The thing about life, though, is that all those things are necessary. Sometimes, I do need help. I do need other people. I do need food, and comfort, and to let someone catch me every once and awhile. Admitting those things doesn’t make me weak, like I used to think. It makes me strong. People who embrace their vulnerabilities are the only ones who can learn from them.
Recovery has so no end point. It’s not a destination. It’s a journey that I’ll be on for the rest of my life. Over 10 years of a habit requires a lot of deprogramming. I actively have to unlearn how I came to process all of my emotions, even the good ones. There are still times when I feel like I can’t breathe. The door slams and the air is sucked out. I get overwhelmed. I get scared. I’m not perfect and I never will be.
But I am something better; I’m alive. And when I get lost in the moments that seem like they’re going to end me, I take a deep breath and I listen. In the silence, I can hear my heart beating. I focus on that and I remember everything that it’s gone through to keep beating. Despite how hard I tried to stomp it out, it kept pumping blood through my veins.
In that, I find my strength again. I stand up straight and I resist the urge to make my needs, my voice, my presence, smaller. I refuse to allow myself to be a shrinking violet who believes she has no right to take up space in the world. My body has held me up through a long, hard war and I only allow into my life the people who revere that.

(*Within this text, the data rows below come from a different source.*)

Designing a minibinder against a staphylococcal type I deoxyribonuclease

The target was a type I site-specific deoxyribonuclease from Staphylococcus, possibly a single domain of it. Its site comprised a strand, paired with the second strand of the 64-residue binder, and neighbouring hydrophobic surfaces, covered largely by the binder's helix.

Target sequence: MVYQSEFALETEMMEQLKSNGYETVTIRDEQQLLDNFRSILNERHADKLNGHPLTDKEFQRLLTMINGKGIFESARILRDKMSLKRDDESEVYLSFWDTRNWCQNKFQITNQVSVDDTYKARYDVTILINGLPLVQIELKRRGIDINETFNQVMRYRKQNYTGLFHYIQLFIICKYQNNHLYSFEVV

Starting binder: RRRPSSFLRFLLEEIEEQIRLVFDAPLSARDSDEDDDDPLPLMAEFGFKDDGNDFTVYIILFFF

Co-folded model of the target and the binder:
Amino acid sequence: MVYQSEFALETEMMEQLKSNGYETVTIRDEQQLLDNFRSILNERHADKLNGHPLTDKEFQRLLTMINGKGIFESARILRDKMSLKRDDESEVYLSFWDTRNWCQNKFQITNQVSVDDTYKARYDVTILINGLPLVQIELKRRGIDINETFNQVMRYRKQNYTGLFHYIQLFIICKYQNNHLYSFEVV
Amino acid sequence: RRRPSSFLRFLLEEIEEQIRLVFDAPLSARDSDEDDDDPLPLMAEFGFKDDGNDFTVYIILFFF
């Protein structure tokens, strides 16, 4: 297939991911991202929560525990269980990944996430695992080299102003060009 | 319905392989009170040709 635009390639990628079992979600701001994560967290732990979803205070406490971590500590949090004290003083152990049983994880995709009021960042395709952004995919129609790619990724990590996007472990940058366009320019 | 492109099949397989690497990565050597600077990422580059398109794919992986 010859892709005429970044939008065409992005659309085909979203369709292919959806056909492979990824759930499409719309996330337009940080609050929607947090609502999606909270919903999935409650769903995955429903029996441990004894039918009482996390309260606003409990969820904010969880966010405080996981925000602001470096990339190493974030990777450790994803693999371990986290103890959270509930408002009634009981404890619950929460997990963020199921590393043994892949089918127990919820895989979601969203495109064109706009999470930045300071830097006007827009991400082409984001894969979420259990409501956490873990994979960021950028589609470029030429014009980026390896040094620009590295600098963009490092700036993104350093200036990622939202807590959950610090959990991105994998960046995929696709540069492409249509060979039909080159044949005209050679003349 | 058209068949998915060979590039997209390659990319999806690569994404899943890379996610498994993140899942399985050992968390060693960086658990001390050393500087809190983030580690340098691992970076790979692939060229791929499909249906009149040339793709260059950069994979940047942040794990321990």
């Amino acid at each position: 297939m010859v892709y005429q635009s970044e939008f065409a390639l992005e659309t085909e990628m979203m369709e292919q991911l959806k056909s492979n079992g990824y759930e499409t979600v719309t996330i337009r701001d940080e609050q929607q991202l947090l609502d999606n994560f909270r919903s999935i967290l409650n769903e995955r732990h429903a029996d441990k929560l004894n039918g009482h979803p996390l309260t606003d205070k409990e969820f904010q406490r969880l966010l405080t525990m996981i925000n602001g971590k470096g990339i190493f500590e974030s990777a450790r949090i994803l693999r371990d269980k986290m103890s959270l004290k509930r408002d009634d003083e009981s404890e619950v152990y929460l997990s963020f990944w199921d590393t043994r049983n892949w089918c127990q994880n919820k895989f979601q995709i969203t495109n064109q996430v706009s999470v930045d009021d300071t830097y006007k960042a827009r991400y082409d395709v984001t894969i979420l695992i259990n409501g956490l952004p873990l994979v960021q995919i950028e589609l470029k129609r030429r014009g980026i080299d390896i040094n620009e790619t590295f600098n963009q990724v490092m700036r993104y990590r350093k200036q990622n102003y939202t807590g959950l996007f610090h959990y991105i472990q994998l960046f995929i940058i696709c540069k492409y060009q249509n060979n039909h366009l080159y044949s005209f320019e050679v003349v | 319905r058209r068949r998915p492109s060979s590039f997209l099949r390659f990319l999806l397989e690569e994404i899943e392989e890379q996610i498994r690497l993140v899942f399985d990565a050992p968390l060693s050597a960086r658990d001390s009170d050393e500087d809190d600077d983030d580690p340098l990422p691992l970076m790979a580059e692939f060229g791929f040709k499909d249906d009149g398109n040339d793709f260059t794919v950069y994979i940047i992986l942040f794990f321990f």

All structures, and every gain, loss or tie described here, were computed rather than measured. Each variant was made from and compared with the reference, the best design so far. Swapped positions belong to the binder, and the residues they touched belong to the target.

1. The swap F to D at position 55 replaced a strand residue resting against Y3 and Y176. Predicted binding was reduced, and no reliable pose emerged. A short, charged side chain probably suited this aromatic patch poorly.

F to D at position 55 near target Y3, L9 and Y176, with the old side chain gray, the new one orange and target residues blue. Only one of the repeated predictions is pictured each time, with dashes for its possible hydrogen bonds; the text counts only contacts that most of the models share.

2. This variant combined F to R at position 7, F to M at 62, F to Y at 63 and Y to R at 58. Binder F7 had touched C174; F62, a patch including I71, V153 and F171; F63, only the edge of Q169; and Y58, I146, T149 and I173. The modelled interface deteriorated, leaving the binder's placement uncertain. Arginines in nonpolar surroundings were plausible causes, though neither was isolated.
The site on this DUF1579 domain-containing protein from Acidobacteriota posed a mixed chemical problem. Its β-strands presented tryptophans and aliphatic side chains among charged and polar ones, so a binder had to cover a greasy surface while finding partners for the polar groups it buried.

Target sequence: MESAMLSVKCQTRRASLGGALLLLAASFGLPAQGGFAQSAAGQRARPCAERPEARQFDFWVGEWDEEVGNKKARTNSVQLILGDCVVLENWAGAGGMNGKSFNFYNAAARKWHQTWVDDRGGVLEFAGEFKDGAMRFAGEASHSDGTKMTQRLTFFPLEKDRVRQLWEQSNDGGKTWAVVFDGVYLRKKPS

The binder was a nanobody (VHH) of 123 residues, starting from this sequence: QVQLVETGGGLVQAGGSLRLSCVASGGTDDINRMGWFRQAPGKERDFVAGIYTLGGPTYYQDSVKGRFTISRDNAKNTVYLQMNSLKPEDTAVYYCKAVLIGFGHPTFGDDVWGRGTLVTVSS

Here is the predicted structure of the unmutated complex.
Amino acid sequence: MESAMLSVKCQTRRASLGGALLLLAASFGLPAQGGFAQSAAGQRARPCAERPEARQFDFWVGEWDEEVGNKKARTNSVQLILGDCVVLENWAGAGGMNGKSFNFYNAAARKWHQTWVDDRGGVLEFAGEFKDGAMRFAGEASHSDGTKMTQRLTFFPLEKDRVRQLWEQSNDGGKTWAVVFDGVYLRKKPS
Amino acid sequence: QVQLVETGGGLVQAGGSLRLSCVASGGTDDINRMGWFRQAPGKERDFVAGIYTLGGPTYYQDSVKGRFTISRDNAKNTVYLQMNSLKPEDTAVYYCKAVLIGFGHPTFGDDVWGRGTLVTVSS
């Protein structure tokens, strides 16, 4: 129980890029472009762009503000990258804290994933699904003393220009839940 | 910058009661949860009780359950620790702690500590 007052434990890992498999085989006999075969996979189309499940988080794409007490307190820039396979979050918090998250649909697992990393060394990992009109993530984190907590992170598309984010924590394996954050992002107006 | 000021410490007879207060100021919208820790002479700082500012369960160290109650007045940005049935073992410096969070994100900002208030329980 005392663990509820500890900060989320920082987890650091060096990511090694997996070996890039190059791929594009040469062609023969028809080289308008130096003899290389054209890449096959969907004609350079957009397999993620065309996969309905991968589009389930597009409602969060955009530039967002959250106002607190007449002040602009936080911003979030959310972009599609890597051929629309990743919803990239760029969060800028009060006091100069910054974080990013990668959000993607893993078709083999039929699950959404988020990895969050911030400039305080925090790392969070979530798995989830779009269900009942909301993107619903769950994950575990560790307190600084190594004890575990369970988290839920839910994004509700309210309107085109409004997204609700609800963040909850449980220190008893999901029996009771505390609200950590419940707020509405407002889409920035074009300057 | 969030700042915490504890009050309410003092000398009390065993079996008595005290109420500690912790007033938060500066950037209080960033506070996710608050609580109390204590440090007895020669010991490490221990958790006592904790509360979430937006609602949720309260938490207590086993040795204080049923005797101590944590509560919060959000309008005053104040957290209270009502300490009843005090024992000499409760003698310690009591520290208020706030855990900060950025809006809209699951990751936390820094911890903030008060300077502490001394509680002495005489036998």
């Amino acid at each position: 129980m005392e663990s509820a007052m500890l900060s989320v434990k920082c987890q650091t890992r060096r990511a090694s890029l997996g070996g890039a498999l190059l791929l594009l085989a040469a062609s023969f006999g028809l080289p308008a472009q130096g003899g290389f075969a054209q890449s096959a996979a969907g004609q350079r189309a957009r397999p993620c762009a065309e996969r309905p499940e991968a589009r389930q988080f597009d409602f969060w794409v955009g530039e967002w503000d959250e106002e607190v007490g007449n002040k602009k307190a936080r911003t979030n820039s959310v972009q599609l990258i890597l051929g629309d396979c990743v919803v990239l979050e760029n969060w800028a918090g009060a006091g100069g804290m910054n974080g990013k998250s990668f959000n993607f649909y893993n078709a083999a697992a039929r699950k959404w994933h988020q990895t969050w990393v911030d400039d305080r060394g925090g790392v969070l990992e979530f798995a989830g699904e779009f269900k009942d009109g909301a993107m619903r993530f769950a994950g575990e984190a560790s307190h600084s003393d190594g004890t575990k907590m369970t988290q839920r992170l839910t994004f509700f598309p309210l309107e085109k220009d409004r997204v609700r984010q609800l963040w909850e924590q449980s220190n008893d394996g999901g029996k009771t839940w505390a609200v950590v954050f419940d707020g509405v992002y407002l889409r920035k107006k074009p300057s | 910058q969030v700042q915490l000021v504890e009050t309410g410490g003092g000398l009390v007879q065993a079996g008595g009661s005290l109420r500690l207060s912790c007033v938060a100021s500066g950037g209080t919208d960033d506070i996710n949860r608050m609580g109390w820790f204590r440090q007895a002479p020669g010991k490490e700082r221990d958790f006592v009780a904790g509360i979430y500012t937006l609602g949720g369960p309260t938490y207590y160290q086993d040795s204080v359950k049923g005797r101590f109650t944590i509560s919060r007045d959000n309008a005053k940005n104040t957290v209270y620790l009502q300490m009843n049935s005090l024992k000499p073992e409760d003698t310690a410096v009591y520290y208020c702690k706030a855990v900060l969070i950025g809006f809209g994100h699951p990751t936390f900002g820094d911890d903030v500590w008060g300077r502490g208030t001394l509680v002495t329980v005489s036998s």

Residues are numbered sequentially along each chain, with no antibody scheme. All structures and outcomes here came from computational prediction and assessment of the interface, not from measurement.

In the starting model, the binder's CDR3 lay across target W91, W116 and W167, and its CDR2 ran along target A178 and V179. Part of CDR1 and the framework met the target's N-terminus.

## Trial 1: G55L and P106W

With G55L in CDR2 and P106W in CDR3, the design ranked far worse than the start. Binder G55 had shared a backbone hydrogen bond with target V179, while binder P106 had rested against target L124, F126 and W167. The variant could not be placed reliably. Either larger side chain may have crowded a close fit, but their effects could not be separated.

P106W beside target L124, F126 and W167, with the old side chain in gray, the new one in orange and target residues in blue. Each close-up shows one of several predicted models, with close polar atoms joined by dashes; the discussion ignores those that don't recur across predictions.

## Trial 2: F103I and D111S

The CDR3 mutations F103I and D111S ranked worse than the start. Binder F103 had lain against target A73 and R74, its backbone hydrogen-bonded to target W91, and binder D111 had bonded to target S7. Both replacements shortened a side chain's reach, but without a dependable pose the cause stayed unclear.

I hope that if you’re reading this, and you’ve found yourself lost in the darkness, that you recognize you aren’t alone. The light is all around you. It’ll shine in through your cracks the moment you decide to allow it. I hope that you know your body is strong, resilient, and remarkable. The heart that continues to beat inside your chest is a miracle.
I hope you let go. It’s difficult and it’s scary, but it’s time. When you do, you’ll find that life can get more beautiful than you were ever capable of imagining.
In one of my many attempts to find peace, I took up a yoga class. At the beginning of each session, we offered prayers to the universe. We were told to see them as something that had already been received and put into effect. If I were to pray for health and healing, which I do every day, I would say “I am whole and healthy in this moment”.
I am, in fact, whole and healthy in this moment. And so are you.